*** Data

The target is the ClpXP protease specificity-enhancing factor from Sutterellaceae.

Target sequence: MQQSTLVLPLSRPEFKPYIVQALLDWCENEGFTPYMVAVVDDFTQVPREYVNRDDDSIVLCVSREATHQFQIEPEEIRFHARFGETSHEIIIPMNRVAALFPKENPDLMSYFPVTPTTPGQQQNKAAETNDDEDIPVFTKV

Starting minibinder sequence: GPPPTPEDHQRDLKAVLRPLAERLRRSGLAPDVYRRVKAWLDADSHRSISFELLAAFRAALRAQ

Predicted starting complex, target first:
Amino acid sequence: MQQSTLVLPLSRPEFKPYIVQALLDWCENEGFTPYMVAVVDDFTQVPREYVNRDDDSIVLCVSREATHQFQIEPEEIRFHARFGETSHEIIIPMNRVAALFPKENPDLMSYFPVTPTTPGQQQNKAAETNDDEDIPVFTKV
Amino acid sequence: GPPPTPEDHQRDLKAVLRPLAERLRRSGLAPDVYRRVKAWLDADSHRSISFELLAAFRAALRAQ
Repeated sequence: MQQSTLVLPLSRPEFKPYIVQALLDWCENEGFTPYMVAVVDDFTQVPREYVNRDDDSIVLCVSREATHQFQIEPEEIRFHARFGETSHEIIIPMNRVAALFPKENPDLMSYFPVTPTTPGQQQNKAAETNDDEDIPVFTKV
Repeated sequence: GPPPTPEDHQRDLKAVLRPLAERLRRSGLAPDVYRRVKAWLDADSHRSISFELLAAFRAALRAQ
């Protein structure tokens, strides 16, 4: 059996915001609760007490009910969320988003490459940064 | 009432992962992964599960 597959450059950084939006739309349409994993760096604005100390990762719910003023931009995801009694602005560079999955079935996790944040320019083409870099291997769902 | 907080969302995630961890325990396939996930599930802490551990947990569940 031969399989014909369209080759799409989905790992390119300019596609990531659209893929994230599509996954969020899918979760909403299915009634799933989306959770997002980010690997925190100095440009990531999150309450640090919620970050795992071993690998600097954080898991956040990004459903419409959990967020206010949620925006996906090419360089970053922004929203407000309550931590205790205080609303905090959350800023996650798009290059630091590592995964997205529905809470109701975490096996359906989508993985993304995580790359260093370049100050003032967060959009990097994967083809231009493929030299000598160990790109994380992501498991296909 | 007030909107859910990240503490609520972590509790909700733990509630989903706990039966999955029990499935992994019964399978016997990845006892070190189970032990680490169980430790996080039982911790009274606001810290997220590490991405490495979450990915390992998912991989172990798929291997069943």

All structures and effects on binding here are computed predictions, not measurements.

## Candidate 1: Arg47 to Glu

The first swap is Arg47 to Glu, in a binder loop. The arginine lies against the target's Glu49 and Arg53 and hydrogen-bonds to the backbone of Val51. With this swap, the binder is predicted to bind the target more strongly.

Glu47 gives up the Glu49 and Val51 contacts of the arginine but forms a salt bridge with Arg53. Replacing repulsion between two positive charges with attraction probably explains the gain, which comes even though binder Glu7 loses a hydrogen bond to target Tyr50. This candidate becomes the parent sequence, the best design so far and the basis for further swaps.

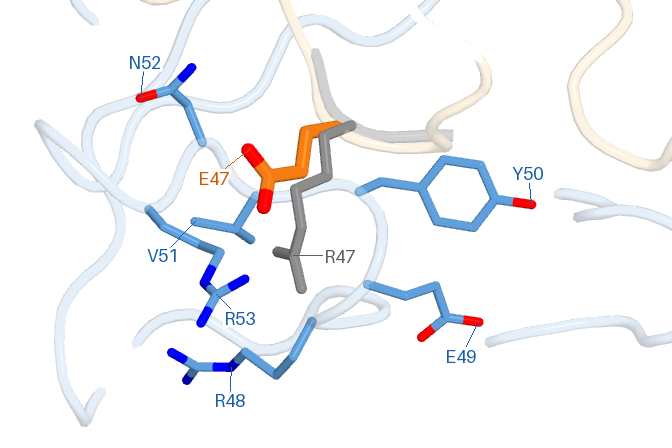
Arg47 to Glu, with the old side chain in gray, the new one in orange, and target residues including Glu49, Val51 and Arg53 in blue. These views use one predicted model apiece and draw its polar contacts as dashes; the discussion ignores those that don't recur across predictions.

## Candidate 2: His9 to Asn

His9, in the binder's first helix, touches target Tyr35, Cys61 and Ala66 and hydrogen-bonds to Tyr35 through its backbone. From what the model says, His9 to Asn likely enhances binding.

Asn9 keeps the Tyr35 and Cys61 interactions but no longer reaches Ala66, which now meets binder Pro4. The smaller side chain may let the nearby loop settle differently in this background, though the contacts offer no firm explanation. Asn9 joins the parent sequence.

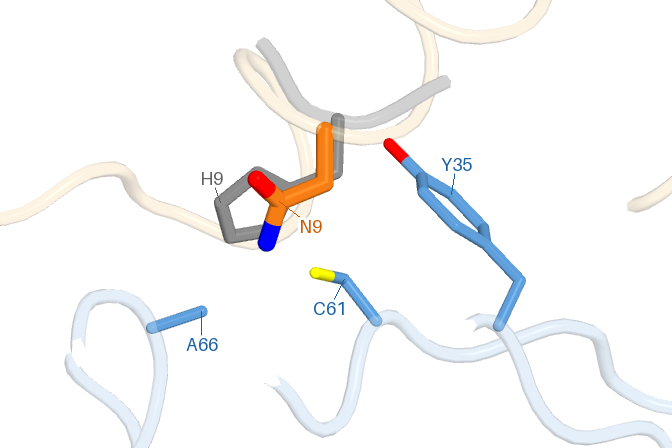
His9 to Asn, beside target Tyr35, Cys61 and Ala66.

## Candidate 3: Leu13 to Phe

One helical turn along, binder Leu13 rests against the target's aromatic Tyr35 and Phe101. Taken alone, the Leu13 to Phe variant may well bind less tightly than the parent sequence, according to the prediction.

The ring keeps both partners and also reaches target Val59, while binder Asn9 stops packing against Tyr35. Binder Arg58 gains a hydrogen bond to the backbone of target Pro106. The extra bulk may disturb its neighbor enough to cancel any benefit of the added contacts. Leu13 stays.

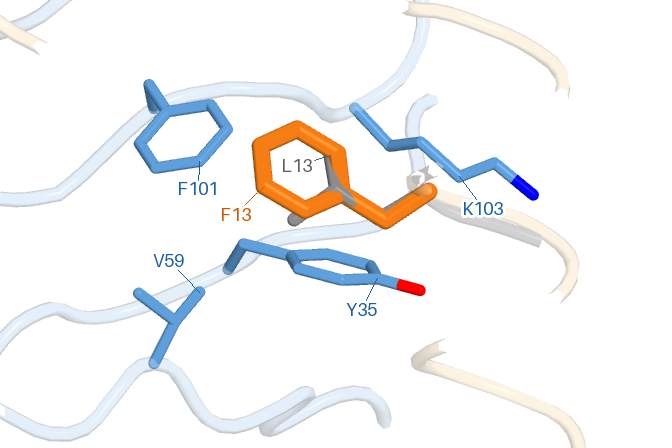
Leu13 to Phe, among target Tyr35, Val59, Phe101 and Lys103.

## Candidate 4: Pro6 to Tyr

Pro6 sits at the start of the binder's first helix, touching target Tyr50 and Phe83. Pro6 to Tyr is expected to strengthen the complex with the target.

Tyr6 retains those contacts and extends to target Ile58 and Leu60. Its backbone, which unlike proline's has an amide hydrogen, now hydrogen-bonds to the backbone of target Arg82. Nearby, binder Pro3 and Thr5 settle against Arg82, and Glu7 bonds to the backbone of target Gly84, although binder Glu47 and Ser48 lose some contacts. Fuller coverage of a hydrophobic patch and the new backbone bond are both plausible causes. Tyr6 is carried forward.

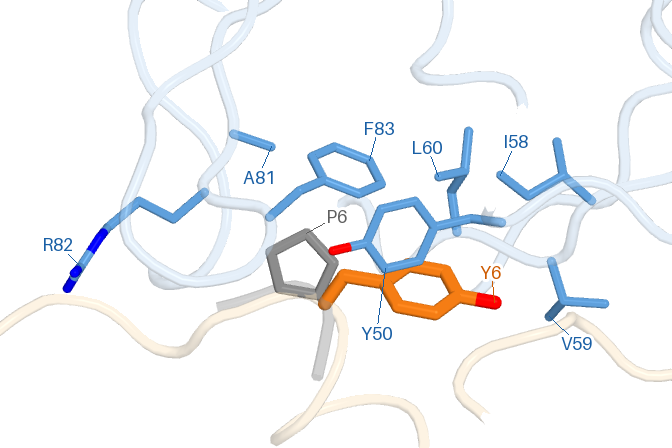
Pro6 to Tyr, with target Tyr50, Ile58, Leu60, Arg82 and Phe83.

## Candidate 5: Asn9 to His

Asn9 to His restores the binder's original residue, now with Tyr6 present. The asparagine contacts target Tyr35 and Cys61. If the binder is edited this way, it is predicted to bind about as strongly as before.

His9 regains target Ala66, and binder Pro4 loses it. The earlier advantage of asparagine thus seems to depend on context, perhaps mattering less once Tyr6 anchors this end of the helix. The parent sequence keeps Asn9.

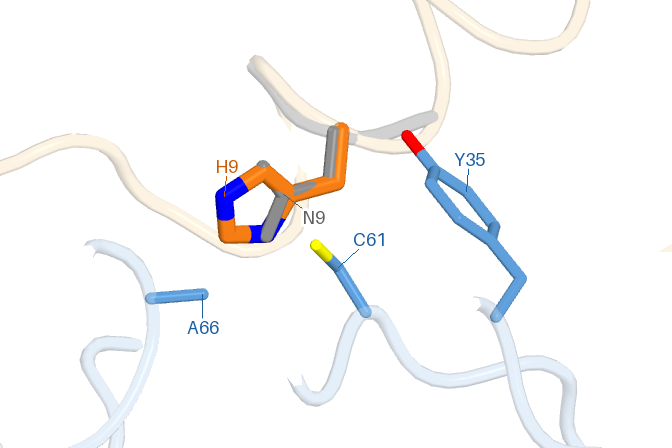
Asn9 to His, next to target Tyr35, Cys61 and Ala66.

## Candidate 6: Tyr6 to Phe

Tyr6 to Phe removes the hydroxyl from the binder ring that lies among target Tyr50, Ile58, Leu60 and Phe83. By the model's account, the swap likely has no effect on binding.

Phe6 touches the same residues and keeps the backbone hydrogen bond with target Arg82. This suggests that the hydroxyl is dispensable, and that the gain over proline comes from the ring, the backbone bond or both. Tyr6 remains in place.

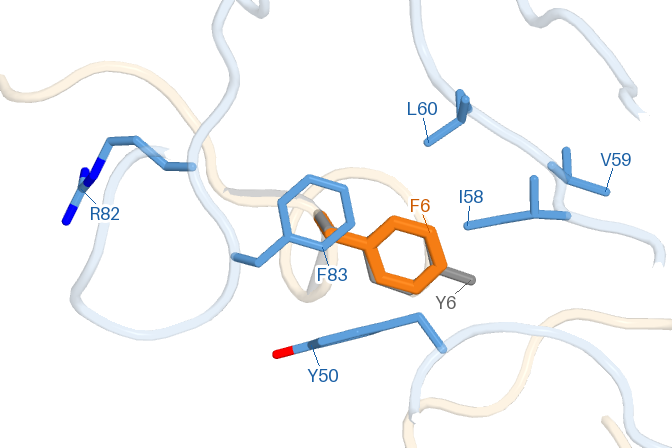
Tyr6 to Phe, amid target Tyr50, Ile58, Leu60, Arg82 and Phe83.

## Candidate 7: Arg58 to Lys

******

*Instructions to follow*. Going through the entries, return every line holding the word "Repeated".

*Answer space*.
Repeated sequence: MQQSTLVLPLSRPEFKPYIVQALLDWCENEGFTPYMVAVVDDFTQVPREYVNRDDDSIVLCVSREATHQFQIEPEEIRFHARFGETSHEIIIPMNRVAALFPKENPDLMSYFPVTPTTPGQQQNKAAETNDDEDIPVFTKV
Repeated sequence: GPPPTPEDHQRDLKAVLRPLAERLRRSGLAPDVYRRVKAWLDADSHRSISFELLAAFRAALRAQ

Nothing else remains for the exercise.